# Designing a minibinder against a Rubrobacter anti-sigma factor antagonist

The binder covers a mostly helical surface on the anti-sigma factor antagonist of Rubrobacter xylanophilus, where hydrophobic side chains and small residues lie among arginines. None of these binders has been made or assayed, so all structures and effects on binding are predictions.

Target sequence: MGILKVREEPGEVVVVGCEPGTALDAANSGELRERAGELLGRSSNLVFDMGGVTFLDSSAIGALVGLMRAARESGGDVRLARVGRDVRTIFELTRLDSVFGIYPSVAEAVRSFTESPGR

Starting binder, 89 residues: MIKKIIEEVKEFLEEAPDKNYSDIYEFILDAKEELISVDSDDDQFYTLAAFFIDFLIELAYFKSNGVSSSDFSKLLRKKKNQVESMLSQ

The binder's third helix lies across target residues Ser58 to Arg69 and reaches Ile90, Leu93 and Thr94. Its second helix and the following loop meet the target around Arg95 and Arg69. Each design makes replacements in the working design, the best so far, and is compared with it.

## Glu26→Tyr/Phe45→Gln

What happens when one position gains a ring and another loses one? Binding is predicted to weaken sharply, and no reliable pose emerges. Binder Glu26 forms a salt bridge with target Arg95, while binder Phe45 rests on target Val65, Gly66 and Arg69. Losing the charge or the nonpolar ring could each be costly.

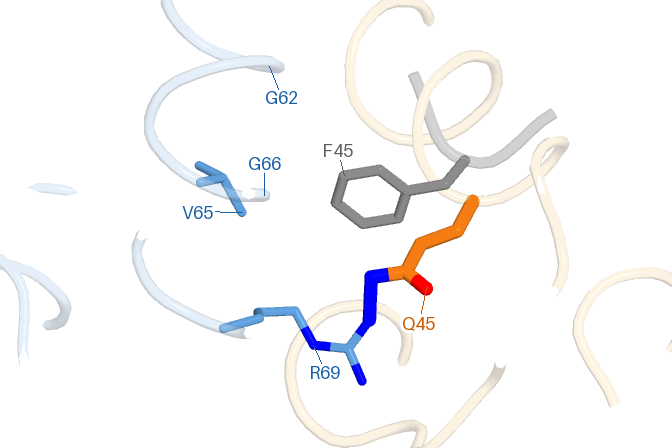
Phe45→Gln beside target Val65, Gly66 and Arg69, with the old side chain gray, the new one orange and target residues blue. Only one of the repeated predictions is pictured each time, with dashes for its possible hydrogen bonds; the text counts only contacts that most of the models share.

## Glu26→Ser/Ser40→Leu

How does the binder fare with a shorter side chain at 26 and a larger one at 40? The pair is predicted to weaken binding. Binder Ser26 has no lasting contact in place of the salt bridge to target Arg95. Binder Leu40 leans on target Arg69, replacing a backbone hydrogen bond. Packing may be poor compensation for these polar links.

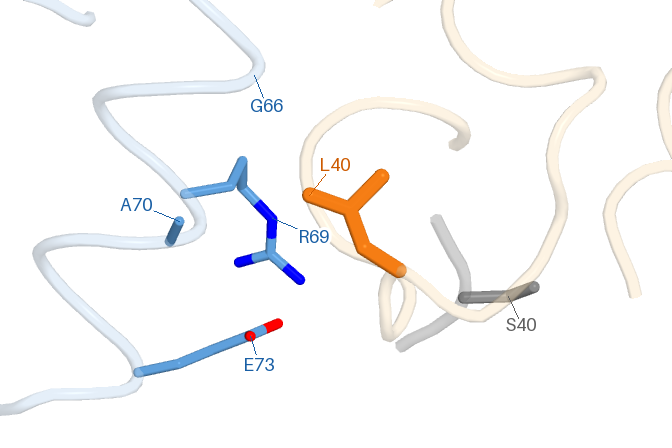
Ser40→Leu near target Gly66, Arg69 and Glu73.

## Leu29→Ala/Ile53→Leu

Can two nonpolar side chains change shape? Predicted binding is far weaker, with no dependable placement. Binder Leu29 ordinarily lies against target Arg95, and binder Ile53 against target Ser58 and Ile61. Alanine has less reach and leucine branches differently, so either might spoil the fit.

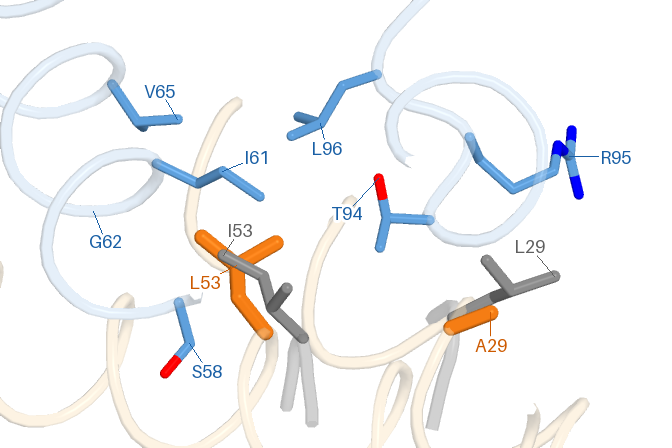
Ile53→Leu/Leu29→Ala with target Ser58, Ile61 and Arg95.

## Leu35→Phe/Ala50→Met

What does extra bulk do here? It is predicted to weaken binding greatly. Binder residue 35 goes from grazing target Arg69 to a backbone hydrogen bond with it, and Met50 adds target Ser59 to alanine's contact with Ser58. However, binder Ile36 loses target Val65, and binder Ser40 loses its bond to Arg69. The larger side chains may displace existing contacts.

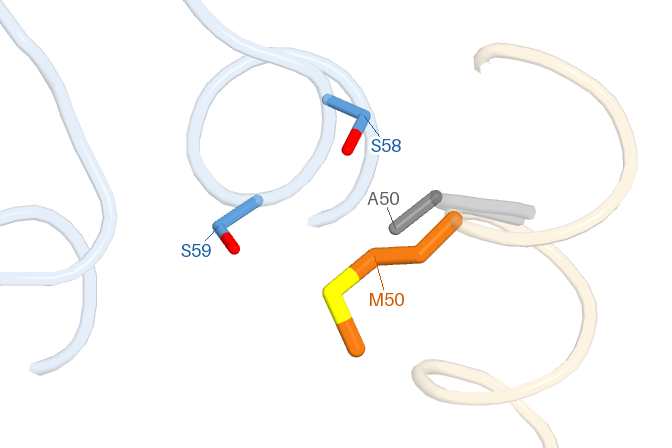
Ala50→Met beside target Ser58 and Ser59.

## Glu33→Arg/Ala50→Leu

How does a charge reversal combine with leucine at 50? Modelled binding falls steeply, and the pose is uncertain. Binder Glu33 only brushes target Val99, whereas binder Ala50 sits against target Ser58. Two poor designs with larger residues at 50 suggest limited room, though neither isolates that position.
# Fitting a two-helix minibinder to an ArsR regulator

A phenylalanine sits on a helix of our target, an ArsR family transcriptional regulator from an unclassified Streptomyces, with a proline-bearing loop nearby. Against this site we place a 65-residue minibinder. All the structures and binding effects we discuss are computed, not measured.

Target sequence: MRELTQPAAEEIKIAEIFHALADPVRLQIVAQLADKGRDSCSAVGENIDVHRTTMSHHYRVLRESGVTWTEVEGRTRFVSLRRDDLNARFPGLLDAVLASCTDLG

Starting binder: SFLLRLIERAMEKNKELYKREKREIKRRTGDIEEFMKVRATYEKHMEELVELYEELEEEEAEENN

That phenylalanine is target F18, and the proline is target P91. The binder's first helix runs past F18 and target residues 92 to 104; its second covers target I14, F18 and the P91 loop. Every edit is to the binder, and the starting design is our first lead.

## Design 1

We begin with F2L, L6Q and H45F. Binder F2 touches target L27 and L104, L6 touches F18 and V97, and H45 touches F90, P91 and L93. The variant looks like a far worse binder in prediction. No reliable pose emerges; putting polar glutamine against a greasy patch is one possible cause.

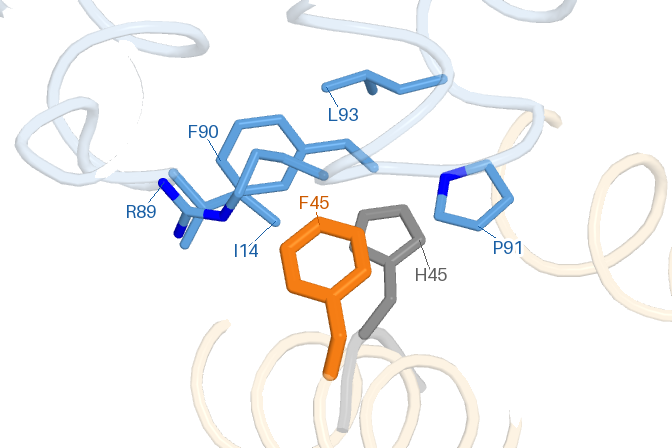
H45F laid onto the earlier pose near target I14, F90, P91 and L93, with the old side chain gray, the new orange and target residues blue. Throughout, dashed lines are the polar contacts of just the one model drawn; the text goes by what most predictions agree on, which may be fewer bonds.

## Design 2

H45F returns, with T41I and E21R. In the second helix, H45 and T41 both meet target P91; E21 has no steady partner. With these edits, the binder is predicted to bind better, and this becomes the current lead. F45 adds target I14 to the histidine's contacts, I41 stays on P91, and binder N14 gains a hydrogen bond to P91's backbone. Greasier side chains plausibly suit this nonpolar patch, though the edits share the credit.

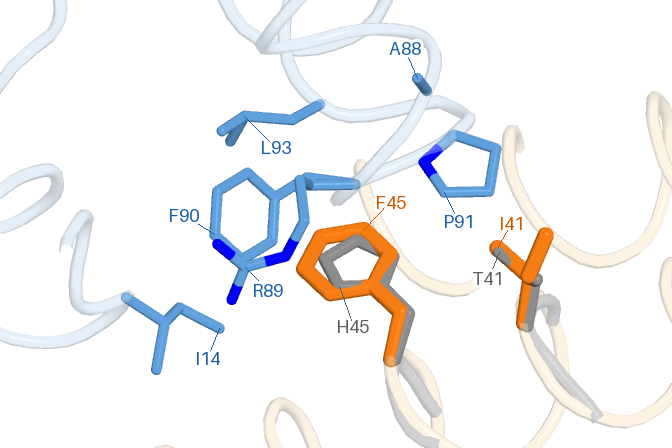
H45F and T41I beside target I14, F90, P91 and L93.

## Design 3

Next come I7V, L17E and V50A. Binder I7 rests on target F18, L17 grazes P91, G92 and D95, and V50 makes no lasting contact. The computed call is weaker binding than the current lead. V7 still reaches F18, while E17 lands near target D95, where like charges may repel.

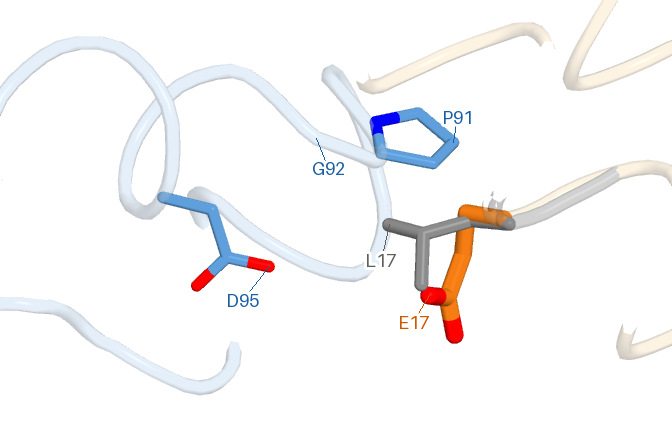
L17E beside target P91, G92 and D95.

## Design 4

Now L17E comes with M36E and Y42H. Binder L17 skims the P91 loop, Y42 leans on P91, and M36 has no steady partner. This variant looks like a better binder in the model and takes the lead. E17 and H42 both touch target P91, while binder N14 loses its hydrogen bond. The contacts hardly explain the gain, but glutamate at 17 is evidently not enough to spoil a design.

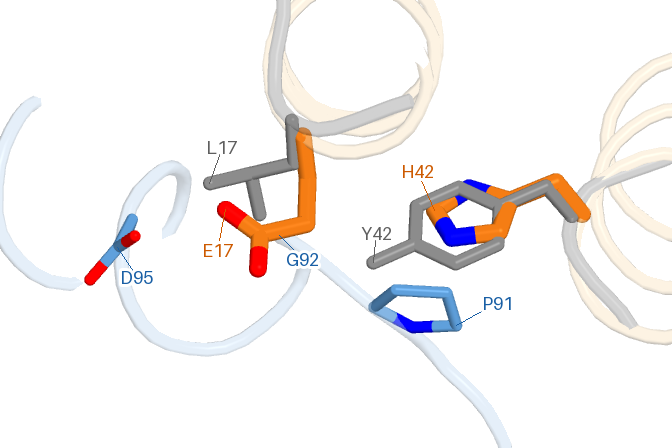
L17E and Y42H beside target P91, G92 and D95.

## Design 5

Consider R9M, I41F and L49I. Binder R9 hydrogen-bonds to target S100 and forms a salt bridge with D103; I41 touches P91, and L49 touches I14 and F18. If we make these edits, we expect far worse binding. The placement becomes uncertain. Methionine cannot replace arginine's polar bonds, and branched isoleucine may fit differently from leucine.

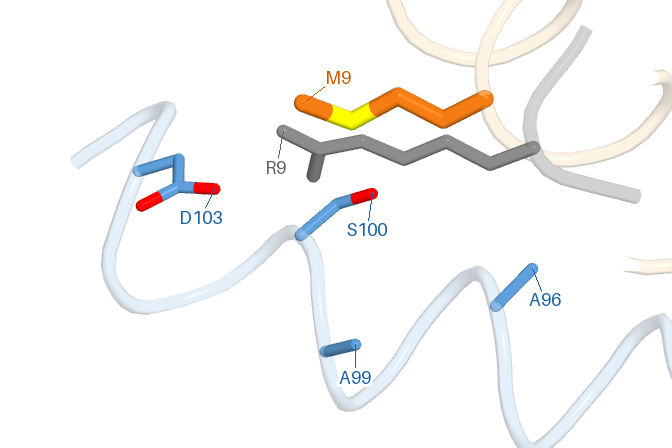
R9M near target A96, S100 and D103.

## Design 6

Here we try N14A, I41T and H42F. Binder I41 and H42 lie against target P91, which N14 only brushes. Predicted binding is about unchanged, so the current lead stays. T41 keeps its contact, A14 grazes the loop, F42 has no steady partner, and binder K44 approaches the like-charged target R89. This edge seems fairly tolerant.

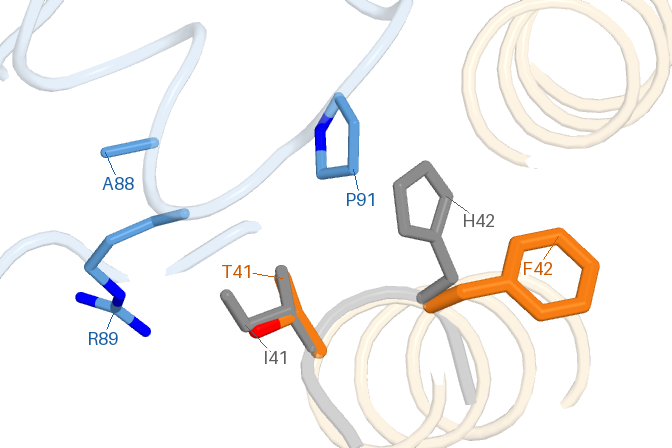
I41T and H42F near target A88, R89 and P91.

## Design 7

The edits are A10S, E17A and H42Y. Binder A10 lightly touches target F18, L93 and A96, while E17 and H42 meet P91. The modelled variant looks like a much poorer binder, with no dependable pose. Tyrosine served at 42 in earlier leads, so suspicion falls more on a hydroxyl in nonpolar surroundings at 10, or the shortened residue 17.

• Problem to solve: Reproduce each entry word for word and cut the images.

• Solution to this task:
# Designing a minibinder against a Rubrobacter anti-sigma factor antagonist

The binder covers a mostly helical surface on the anti-sigma factor antagonist of Rubrobacter xylanophilus, where hydrophobic side chains and small residues lie among arginines. None of these binders has been made or assayed, so all structures and effects on binding are predictions.

Target sequence: MGILKVREEPGEVVVVGCEPGTALDAANSGELRERAGELLGRSSNLVFDMGGVTFLDSSAIGALVGLMRAARESGGDVRLARVGRDVRTIFELTRLDSVFGIYPSVAEAVRSFTESPGR

Starting binder, 89 residues: MIKKIIEEVKEFLEEAPDKNYSDIYEFILDAKEELISVDSDDDQFYTLAAFFIDFLIELAYFKSNGVSSSDFSKLLRKKKNQVESMLSQ

The binder's third helix lies across target residues Ser58 to Arg69 and reaches Ile90, Leu93 and Thr94. Its second helix and the following loop meet the target around Arg95 and Arg69. Each design makes replacements in the working design, the best so far, and is compared with it.

## Glu26→Tyr/Phe45→Gln

What happens when one position gains a ring and another loses one? Binding is predicted to weaken sharply, and no reliable pose emerges. Binder Glu26 forms a salt bridge with target Arg95, while binder Phe45 rests on target Val65, Gly66 and Arg69. Losing the charge or the nonpolar ring could each be costly.

Phe45→Gln beside target Val65, Gly66 and Arg69, with the old side chain gray, the new one orange and target residues blue. Only one of the repeated predictions is pictured each time, with dashes for its possible hydrogen bonds; the text counts only contacts that most of the models share.

## Glu26→Ser/Ser40→Leu

How does the binder fare with a shorter side chain at 26 and a larger one at 40? The pair is predicted to weaken binding. Binder Ser26 has no lasting contact in place of the salt bridge to target Arg95. Binder Leu40 leans on target Arg69, replacing a backbone hydrogen bond. Packing may be poor compensation for these polar links.

Ser40→Leu near target Gly66, Arg69 and Glu73.

## Leu29→Ala/Ile53→Leu

Can two nonpolar side chains change shape? Predicted binding is far weaker, with no dependable placement. Binder Leu29 ordinarily lies against target Arg95, and binder Ile53 against target Ser58 and Ile61. Alanine has less reach and leucine branches differently, so either might spoil the fit.

Ile53→Leu/Leu29→Ala with target Ser58, Ile61 and Arg95.

## Leu35→Phe/Ala50→Met

What does extra bulk do here? It is predicted to weaken binding greatly. Binder residue 35 goes from grazing target Arg69 to a backbone hydrogen bond with it, and Met50 adds target Ser59 to alanine's contact with Ser58. However, binder Ile36 loses target Val65, and binder Ser40 loses its bond to Arg69. The larger side chains may displace existing contacts.

Ala50→Met beside target Ser58 and Ser59.

## Glu33→Arg/Ala50→Leu

How does a charge reversal combine with leucine at 50? Modelled binding falls steeply, and the pose is uncertain. Binder Glu33 only brushes target Val99, whereas binder Ala50 sits against target Ser58. Two poor designs with larger residues at 50 suggest limited room, though neither isolates that position.
# Fitting a two-helix minibinder to an ArsR regulator

A phenylalanine sits on a helix of our target, an ArsR family transcriptional regulator from an unclassified Streptomyces, with a proline-bearing loop nearby. Against this site we place a 65-residue minibinder. All the structures and binding effects we discuss are computed, not measured.

Target sequence: MRELTQPAAEEIKIAEIFHALADPVRLQIVAQLADKGRDSCSAVGENIDVHRTTMSHHYRVLRESGVTWTEVEGRTRFVSLRRDDLNARFPGLLDAVLASCTDLG

Starting binder: SFLLRLIERAMEKNKELYKREKREIKRRTGDIEEFMKVRATYEKHMEELVELYEELEEEEAEENN

That phenylalanine is target F18, and the proline is target P91. The binder's first helix runs past F18 and target residues 92 to 104; its second covers target I14, F18 and the P91 loop. Every edit is to the binder, and the starting design is our first lead.

## Design 1

We begin with F2L, L6Q and H45F. Binder F2 touches target L27 and L104, L6 touches F18 and V97, and H45 touches F90, P91 and L93. The variant looks like a far worse binder in prediction. No reliable pose emerges; putting polar glutamine against a greasy patch is one possible cause.

H45F laid onto the earlier pose near target I14, F90, P91 and L93, with the old side chain gray, the new orange and target residues blue. Throughout, dashed lines are the polar contacts of just the one model drawn; the text goes by what most predictions agree on, which may be fewer bonds.

## Design 2

H45F returns, with T41I and E21R. In the second helix, H45 and T41 both meet target P91; E21 has no steady partner. With these edits, the binder is predicted to bind better, and this becomes the current lead. F45 adds target I14 to the histidine's contacts, I41 stays on P91, and binder N14 gains a hydrogen bond to P91's backbone. Greasier side chains plausibly suit this nonpolar patch, though the edits share the credit.

H45F and T41I beside target I14, F90, P91 and L93.

## Design 3

Next come I7V, L17E and V50A. Binder I7 rests on target F18, L17 grazes P91, G92 and D95, and V50 makes no lasting contact. The computed call is weaker binding than the current lead. V7 still reaches F18, while E17 lands near target D95, where like charges may repel.

L17E beside target P91, G92 and D95.

## Design 4

Now L17E comes with M36E and Y42H. Binder L17 skims the P91 loop, Y42 leans on P91, and M36 has no steady partner. This variant looks like a better binder in the model and takes the lead. E17 and H42 both touch target P91, while binder N14 loses its hydrogen bond. The contacts hardly explain the gain, but glutamate at 17 is evidently not enough to spoil a design.

L17E and Y42H beside target P91, G92 and D95.

## Design 5

Consider R9M, I41F and L49I. Binder R9 hydrogen-bonds to target S100 and forms a salt bridge with D103; I41 touches P91, and L49 touches I14 and F18. If we make these edits, we expect far worse binding. The placement becomes uncertain. Methionine cannot replace arginine's polar bonds, and branched isoleucine may fit differently from leucine.

R9M near target A96, S100 and D103.

## Design 6

Here we try N14A, I41T and H42F. Binder I41 and H42 lie against target P91, which N14 only brushes. Predicted binding is about unchanged, so the current lead stays. T41 keeps its contact, A14 grazes the loop, F42 has no steady partner, and binder K44 approaches the like-charged target R89. This edge seems fairly tolerant.

I41T and H42F near target A88, R89 and P91.

## Design 7

The edits are A10S, E17A and H42Y. Binder A10 lightly touches target F18, L93 and A96, while E17 and H42 meet P91. The modelled variant looks like a much poorer binder, with no dependable pose. Tyrosine served at 42 in earlier leads, so suspicion falls more on a hydroxyl in nonpolar surroundings at 10, or the shortened residue 17.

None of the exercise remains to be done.